Let \(P\) denote the vector space of all polynomials in \(x\) with rational coefficients. (It is not difficult to check that \(P\) is indeed a vector space with the usual polynomial addition as vector addition and multiplying a polynomial by a rational number as scalar multiplication.) For example, the following are all vectors in \(P\): \(5\), \(x^{1000} + 2x\), \(x^4 + x^3 - x^2 + 8\). Adding the first two gives \(x^{1000} + 2x + 5\) and multiplying the last one by \(3\) gives \(3x^3+3x^3-3x^2 + 24\).
We claim that \(P\) is infinite dimensional.

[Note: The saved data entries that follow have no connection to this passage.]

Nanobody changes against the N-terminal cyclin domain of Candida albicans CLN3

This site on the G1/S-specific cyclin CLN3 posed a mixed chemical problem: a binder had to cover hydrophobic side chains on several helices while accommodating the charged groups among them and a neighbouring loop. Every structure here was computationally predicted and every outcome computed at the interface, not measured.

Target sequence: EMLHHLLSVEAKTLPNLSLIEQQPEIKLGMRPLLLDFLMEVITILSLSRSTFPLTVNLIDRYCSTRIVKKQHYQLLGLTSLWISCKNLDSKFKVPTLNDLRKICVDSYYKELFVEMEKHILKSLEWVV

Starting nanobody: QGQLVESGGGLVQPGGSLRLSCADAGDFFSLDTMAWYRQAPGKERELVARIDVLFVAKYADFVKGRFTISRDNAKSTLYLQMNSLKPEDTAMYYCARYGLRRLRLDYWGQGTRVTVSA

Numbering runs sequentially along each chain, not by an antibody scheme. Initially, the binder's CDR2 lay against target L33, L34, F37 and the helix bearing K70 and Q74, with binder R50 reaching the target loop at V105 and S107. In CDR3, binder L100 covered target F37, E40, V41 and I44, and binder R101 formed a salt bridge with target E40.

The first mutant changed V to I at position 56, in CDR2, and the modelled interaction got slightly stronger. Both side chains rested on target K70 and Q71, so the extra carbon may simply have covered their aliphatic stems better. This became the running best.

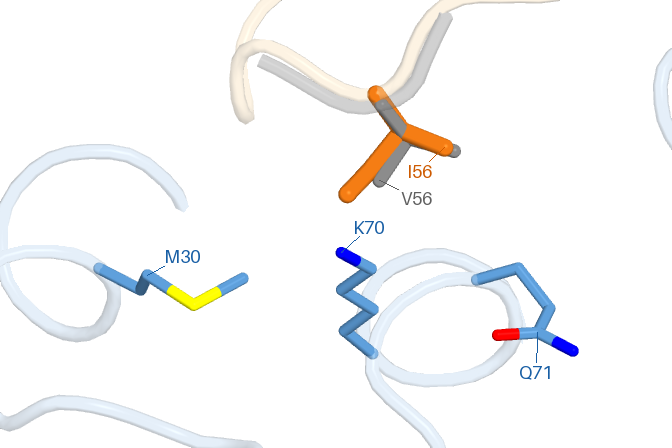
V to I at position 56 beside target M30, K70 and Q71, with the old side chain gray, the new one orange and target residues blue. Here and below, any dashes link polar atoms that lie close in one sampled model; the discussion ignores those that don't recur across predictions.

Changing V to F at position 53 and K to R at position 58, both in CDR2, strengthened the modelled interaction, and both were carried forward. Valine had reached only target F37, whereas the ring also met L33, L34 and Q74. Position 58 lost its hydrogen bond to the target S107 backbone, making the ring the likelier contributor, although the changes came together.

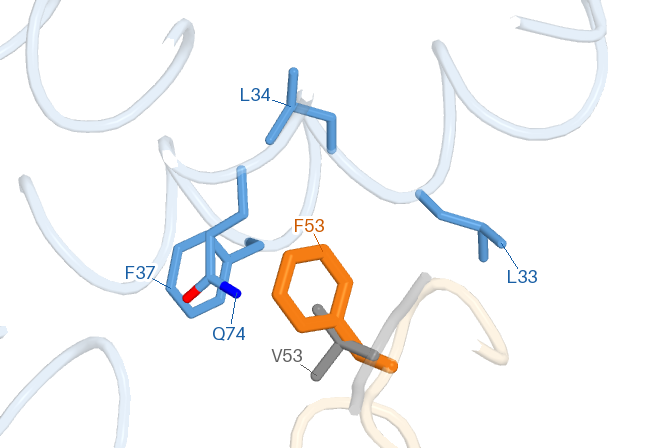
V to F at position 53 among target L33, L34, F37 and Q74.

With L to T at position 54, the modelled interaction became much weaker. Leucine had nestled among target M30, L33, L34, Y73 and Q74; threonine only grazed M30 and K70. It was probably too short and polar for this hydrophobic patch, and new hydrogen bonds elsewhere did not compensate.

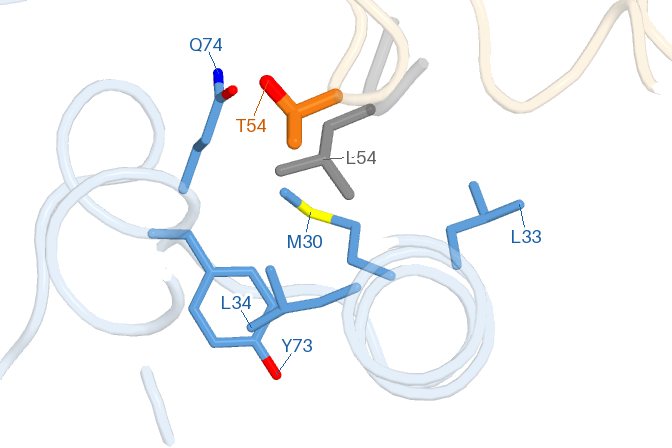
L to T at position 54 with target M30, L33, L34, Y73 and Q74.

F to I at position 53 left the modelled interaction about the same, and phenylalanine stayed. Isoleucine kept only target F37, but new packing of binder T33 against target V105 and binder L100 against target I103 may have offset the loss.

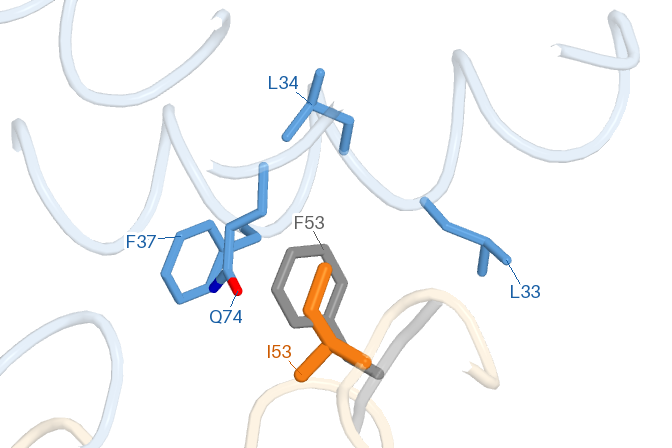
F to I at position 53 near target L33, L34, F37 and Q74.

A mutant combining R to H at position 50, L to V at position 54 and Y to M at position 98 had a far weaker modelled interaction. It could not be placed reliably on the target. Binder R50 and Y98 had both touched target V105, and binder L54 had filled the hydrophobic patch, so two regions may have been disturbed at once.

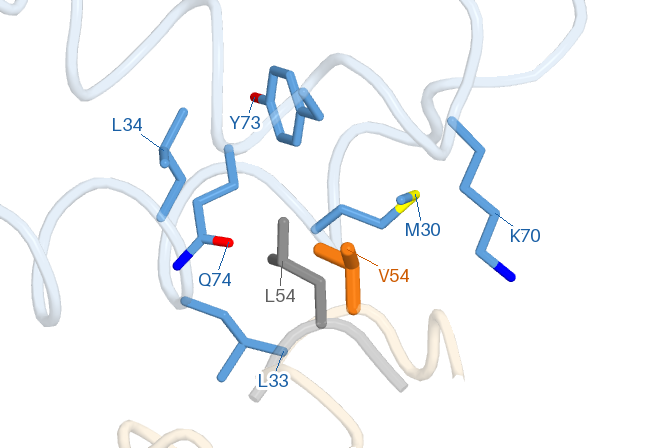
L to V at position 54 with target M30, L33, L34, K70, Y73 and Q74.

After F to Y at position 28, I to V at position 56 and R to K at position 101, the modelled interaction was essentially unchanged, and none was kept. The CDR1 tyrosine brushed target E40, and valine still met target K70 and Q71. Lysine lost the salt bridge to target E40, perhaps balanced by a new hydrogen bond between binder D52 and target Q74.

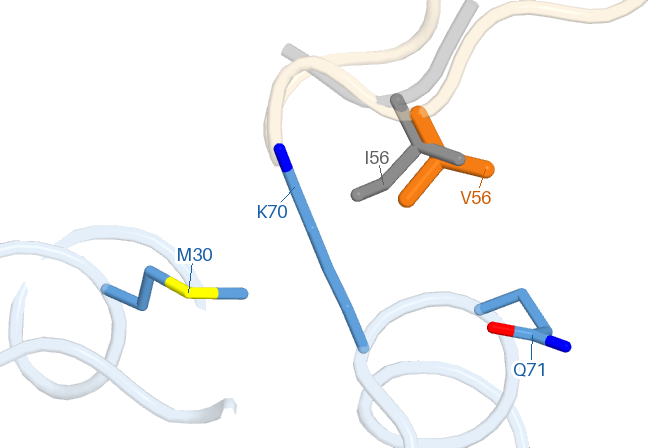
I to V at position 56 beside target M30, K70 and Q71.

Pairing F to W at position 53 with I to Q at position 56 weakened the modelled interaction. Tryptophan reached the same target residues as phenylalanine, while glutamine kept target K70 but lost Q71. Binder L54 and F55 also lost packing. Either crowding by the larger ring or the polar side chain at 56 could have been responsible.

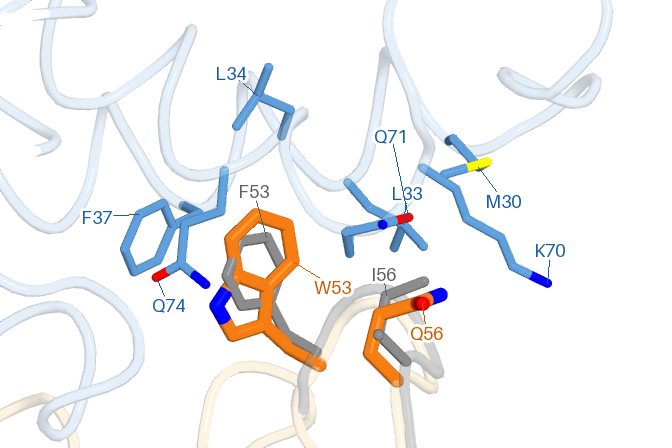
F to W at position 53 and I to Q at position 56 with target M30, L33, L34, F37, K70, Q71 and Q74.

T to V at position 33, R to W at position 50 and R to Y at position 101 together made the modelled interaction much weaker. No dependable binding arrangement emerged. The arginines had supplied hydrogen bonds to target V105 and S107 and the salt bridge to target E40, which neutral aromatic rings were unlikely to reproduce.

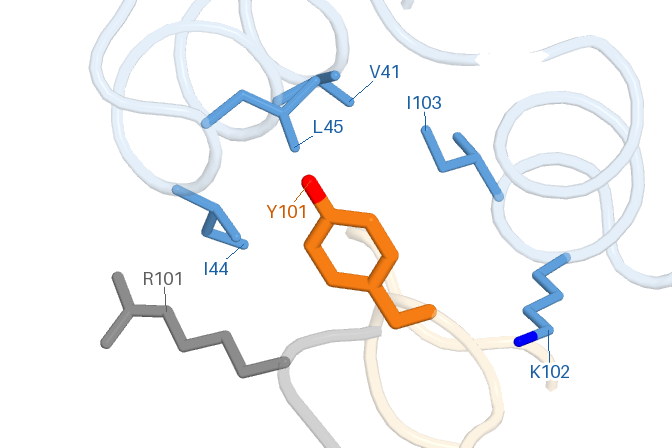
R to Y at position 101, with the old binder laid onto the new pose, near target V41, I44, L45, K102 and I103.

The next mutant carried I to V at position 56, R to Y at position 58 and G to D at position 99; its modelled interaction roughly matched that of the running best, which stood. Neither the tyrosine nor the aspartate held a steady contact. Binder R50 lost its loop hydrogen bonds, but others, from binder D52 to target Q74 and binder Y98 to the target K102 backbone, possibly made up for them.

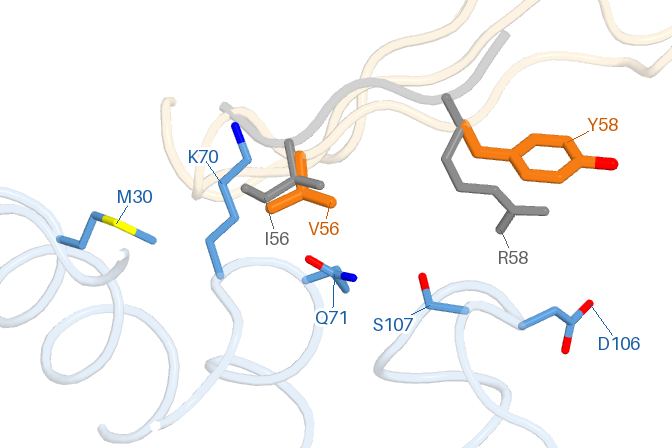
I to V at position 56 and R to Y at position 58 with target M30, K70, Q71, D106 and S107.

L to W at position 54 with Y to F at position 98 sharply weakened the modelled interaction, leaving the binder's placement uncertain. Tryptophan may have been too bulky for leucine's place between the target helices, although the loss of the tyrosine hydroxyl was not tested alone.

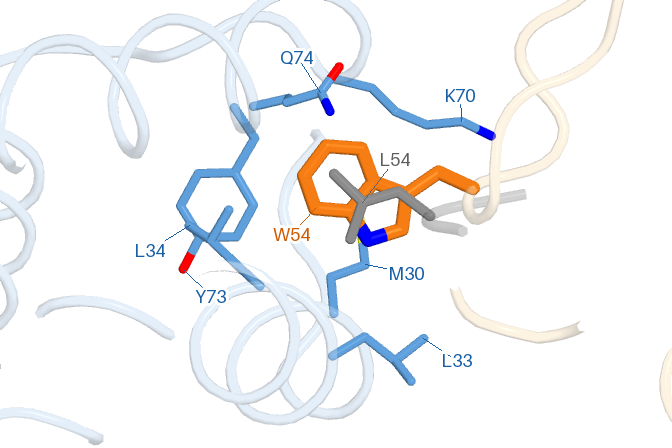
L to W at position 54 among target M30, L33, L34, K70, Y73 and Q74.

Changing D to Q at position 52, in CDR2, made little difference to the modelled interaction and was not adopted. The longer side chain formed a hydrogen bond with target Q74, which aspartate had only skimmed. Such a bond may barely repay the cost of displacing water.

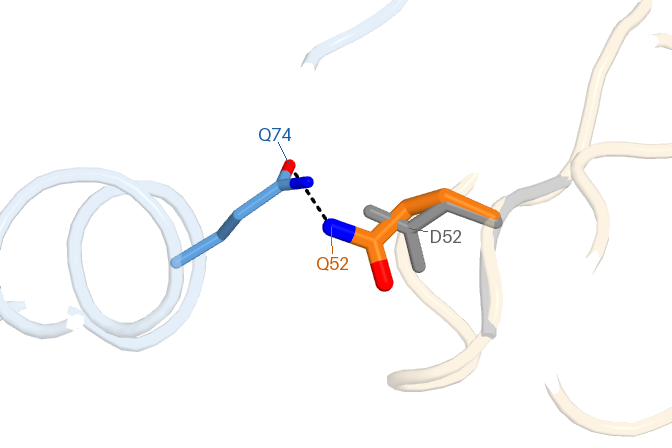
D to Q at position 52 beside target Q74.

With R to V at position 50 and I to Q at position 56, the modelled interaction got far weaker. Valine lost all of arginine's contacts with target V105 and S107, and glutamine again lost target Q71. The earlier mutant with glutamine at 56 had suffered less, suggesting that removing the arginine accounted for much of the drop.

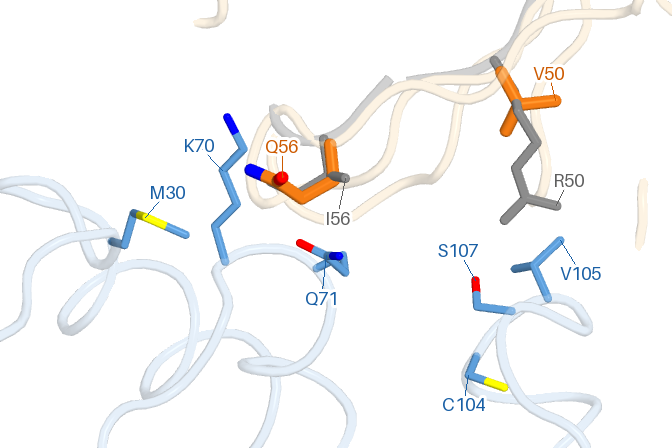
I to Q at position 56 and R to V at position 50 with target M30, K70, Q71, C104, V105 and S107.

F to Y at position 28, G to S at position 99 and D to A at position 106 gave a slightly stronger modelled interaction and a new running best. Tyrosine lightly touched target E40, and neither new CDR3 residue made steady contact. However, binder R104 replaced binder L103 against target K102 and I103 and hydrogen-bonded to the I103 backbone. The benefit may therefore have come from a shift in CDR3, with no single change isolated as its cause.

Suppose to the contrary that \(P\) is given by the span of \(k\) polynomials in \(P\), \(p_1,\ldots,p_k\). Let \(m\) denote the maximum of the degrees of these \(k\) polynomials. Then \(x^{m+1}\) is a vector in \(P\) but it cannot be written as a linear combination of \(p_1,\ldots,p_k\) because taking linear combinations of polynomials of degree at most \(m\) cannot give polynomials of degree higher than \(m\). Hence, \(x^{m+1}\) is not in the span of \(\{p_1,\ldots,p_k\}\), which is a contradiction.
A vector space that is not of infinite dimension is said to be of finite dimension or finite dimensional. For example, if we consider the vector space consisting of only the polynomials in \(x\) with degree at most \(k\), then it is spanned by the finite set of vectors \(\{1,x,x^2,\ldots, x^k\}\).